» MATERIAL FOR THIS EXERCISE:

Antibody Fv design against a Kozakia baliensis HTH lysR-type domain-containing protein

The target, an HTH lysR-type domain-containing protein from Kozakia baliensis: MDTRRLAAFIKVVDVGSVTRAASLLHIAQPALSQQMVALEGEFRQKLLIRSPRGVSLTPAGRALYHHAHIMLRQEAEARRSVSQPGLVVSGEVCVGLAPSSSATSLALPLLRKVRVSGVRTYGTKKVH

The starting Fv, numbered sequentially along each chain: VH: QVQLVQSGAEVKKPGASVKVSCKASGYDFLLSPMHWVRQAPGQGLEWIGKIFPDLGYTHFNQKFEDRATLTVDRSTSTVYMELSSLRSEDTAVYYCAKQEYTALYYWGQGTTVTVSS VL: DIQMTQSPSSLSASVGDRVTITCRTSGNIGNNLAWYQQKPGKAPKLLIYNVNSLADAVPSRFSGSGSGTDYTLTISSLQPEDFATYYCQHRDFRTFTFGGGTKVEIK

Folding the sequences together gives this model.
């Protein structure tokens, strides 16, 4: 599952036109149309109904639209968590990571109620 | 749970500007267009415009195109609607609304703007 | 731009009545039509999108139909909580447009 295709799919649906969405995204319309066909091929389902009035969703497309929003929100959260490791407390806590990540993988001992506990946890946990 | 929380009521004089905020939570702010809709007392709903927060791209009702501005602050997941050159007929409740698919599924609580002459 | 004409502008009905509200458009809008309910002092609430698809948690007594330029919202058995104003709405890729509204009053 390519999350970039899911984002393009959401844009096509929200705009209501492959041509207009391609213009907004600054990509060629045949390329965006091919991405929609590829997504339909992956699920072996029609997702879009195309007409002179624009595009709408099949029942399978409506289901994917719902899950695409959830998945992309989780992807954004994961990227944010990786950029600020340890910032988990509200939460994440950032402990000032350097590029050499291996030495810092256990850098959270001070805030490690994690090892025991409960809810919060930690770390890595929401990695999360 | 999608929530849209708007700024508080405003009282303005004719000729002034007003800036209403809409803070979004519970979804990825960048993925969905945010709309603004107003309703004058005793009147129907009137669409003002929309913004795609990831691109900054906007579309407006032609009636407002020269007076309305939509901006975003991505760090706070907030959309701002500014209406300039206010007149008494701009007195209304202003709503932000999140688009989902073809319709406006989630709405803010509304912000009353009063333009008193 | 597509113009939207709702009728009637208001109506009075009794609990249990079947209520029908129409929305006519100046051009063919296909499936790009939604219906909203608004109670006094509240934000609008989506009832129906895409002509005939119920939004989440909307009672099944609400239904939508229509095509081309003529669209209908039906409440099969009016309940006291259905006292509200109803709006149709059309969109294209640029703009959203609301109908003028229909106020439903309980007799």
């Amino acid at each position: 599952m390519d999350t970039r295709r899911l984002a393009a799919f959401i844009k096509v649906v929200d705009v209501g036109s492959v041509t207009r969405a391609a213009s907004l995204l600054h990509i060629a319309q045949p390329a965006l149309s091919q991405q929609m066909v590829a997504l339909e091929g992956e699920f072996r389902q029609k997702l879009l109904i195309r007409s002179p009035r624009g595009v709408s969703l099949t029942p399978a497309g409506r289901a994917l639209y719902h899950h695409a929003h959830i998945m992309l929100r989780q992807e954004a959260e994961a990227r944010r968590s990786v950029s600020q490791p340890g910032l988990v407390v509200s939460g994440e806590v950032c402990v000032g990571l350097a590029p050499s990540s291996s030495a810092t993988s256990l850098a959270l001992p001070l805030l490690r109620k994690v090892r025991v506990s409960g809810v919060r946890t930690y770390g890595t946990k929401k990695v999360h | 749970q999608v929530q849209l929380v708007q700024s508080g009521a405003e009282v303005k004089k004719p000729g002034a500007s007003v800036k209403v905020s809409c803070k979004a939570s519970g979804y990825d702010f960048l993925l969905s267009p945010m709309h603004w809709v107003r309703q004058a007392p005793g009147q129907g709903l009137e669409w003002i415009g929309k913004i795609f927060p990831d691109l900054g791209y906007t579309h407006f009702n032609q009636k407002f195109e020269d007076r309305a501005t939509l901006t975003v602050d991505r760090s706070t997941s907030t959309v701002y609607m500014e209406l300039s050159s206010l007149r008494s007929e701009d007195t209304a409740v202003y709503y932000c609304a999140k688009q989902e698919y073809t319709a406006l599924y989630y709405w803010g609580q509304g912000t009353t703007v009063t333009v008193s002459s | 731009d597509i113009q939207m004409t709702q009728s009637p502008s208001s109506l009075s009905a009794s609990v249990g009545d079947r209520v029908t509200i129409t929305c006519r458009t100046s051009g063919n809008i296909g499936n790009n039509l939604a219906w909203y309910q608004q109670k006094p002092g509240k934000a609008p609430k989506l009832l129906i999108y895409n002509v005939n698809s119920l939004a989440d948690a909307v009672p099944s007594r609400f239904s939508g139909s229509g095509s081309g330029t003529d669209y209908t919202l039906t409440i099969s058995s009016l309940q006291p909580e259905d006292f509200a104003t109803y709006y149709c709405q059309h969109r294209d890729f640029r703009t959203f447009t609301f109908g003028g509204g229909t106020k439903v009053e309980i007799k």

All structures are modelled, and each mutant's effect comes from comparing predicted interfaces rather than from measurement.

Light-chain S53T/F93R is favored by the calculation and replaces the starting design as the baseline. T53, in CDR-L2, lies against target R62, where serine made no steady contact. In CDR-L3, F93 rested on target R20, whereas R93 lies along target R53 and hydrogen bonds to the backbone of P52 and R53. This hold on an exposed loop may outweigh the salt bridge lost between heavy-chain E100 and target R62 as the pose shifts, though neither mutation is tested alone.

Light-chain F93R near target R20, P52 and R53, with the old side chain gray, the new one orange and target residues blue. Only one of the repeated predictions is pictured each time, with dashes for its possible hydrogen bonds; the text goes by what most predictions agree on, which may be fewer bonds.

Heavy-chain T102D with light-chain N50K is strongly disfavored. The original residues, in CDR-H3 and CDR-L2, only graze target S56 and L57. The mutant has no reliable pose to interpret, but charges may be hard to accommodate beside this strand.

» INSTRUCTIONS FOR THE TASK:
Could you output each line above exactly as it was given?

» FINISHED TASK:
Antibody Fv design against a Kozakia baliensis HTH lysR-type domain-containing protein

The target, an HTH lysR-type domain-containing protein from Kozakia baliensis: MDTRRLAAFIKVVDVGSVTRAASLLHIAQPALSQQMVALEGEFRQKLLIRSPRGVSLTPAGRALYHHAHIMLRQEAEARRSVSQPGLVVSGEVCVGLAPSSSATSLALPLLRKVRVSGVRTYGTKKVH

The starting Fv, numbered sequentially along each chain: VH: QVQLVQSGAEVKKPGASVKVSCKASGYDFLLSPMHWVRQAPGQGLEWIGKIFPDLGYTHFNQKFEDRATLTVDRSTSTVYMELSSLRSEDTAVYYCAKQEYTALYYWGQGTTVTVSS VL: DIQMTQSPSSLSASVGDRVTITCRTSGNIGNNLAWYQQKPGKAPKLLIYNVNSLADAVPSRFSGSGSGTDYTLTISSLQPEDFATYYCQHRDFRTFTFGGGTKVEIK

Folding the sequences together gives this model.
């Protein structure tokens, strides 16, 4: 599952036109149309109904639209968590990571109620 | 749970500007267009415009195109609607609304703007 | 731009009545039509999108139909909580447009 295709799919649906969405995204319309066909091929389902009035969703497309929003929100959260490791407390806590990540993988001992506990946890946990 | 929380009521004089905020939570702010809709007392709903927060791209009702501005602050997941050159007929409740698919599924609580002459 | 004409502008009905509200458009809008309910002092609430698809948690007594330029919202058995104003709405890729509204009053 390519999350970039899911984002393009959401844009096509929200705009209501492959041509207009391609213009907004600054990509060629045949390329965006091919991405929609590829997504339909992956699920072996029609997702879009195309007409002179624009595009709408099949029942399978409506289901994917719902899950695409959830998945992309989780992807954004994961990227944010990786950029600020340890910032988990509200939460994440950032402990000032350097590029050499291996030495810092256990850098959270001070805030490690994690090892025991409960809810919060930690770390890595929401990695999360 | 999608929530849209708007700024508080405003009282303005004719000729002034007003800036209403809409803070979004519970979804990825960048993925969905945010709309603004107003309703004058005793009147129907009137669409003002929309913004795609990831691109900054906007579309407006032609009636407002020269007076309305939509901006975003991505760090706070907030959309701002500014209406300039206010007149008494701009007195209304202003709503932000999140688009989902073809319709406006989630709405803010509304912000009353009063333009008193 | 597509113009939207709702009728009637208001109506009075009794609990249990079947209520029908129409929305006519100046051009063919296909499936790009939604219906909203608004109670006094509240934000609008989506009832129906895409002509005939119920939004989440909307009672099944609400239904939508229509095509081309003529669209209908039906409440099969009016309940006291259905006292509200109803709006149709059309969109294209640029703009959203609301109908003028229909106020439903309980007799």
């Amino acid at each position: 599952m390519d999350t970039r295709r899911l984002a393009a799919f959401i844009k096509v649906v929200d705009v209501g036109s492959v041509t207009r969405a391609a213009s907004l995204l600054h990509i060629a319309q045949p390329a965006l149309s091919q991405q929609m066909v590829a997504l339909e091929g992956e699920f072996r389902q029609k997702l879009l109904i195309r007409s002179p009035r624009g595009v709408s969703l099949t029942p399978a497309g409506r289901a994917l639209y719902h899950h695409a929003h959830i998945m992309l929100r989780q992807e954004a959260e994961a990227r944010r968590s990786v950029s600020q490791p340890g910032l988990v407390v509200s939460g994440e806590v950032c402990v000032g990571l350097a590029p050499s990540s291996s030495a810092t993988s256990l850098a959270l001992p001070l805030l490690r109620k994690v090892r025991v506990s409960g809810v919060r946890t930690y770390g890595t946990k929401k990695v999360h | 749970q999608v929530q849209l929380v708007q700024s508080g009521a405003e009282v303005k004089k004719p000729g002034a500007s007003v800036k209403v905020s809409c803070k979004a939570s519970g979804y990825d702010f960048l993925l969905s267009p945010m709309h603004w809709v107003r309703q004058a007392p005793g009147q129907g709903l009137e669409w003002i415009g929309k913004i795609f927060p990831d691109l900054g791209y906007t579309h407006f009702n032609q009636k407002f195109e020269d007076r309305a501005t939509l901006t975003v602050d991505r760090s706070t997941s907030t959309v701002y609607m500014e209406l300039s050159s206010l007149r008494s007929e701009d007195t209304a409740v202003y709503y932000c609304a999140k688009q989902e698919y073809t319709a406006l599924y989630y709405w803010g609580q509304g912000t009353t703007v009063t333009v008193s002459s | 731009d597509i113009q939207m004409t709702q009728s009637p502008s208001s109506l009075s009905a009794s609990v249990g009545d079947r209520v029908t509200i129409t929305c006519r458009t100046s051009g063919n809008i296909g499936n790009n039509l939604a219906w909203y309910q608004q109670k006094p002092g509240k934000a609008p609430k989506l009832l129906i999108y895409n002509v005939n698809s119920l939004a989440d948690a909307v009672p099944s007594r609400f239904s939508g139909s229509g095509s081309g330029t003529d669209y209908t919202l039906t409440i099969s058995s009016l309940q006291p909580e259905d006292f509200a104003t109803y709006y149709c709405q059309h969109r294209d890729f640029r703009t959203f447009t609301f109908g003028g509204g229909t106020k439903v009053e309980i007799k």

All structures are modelled, and each mutant's effect comes from comparing predicted interfaces rather than from measurement.

Light-chain S53T/F93R is favored by the calculation and replaces the starting design as the baseline. T53, in CDR-L2, lies against target R62, where serine made no steady contact. In CDR-L3, F93 rested on target R20, whereas R93 lies along target R53 and hydrogen bonds to the backbone of P52 and R53. This hold on an exposed loop may outweigh the salt bridge lost between heavy-chain E100 and target R62 as the pose shifts, though neither mutation is tested alone.

Light-chain F93R near target R20, P52 and R53, with the old side chain gray, the new one orange and target residues blue. Only one of the repeated predictions is pictured each time, with dashes for its possible hydrogen bonds; the text goes by what most predictions agree on, which may be fewer bonds.

Heavy-chain T102D with light-chain N50K is strongly disfavored. The original residues, in CDR-H3 and CDR-L2, only graze target S56 and L57. The mutant has no reliable pose to interpret, but charges may be hard to accommodate beside this strand.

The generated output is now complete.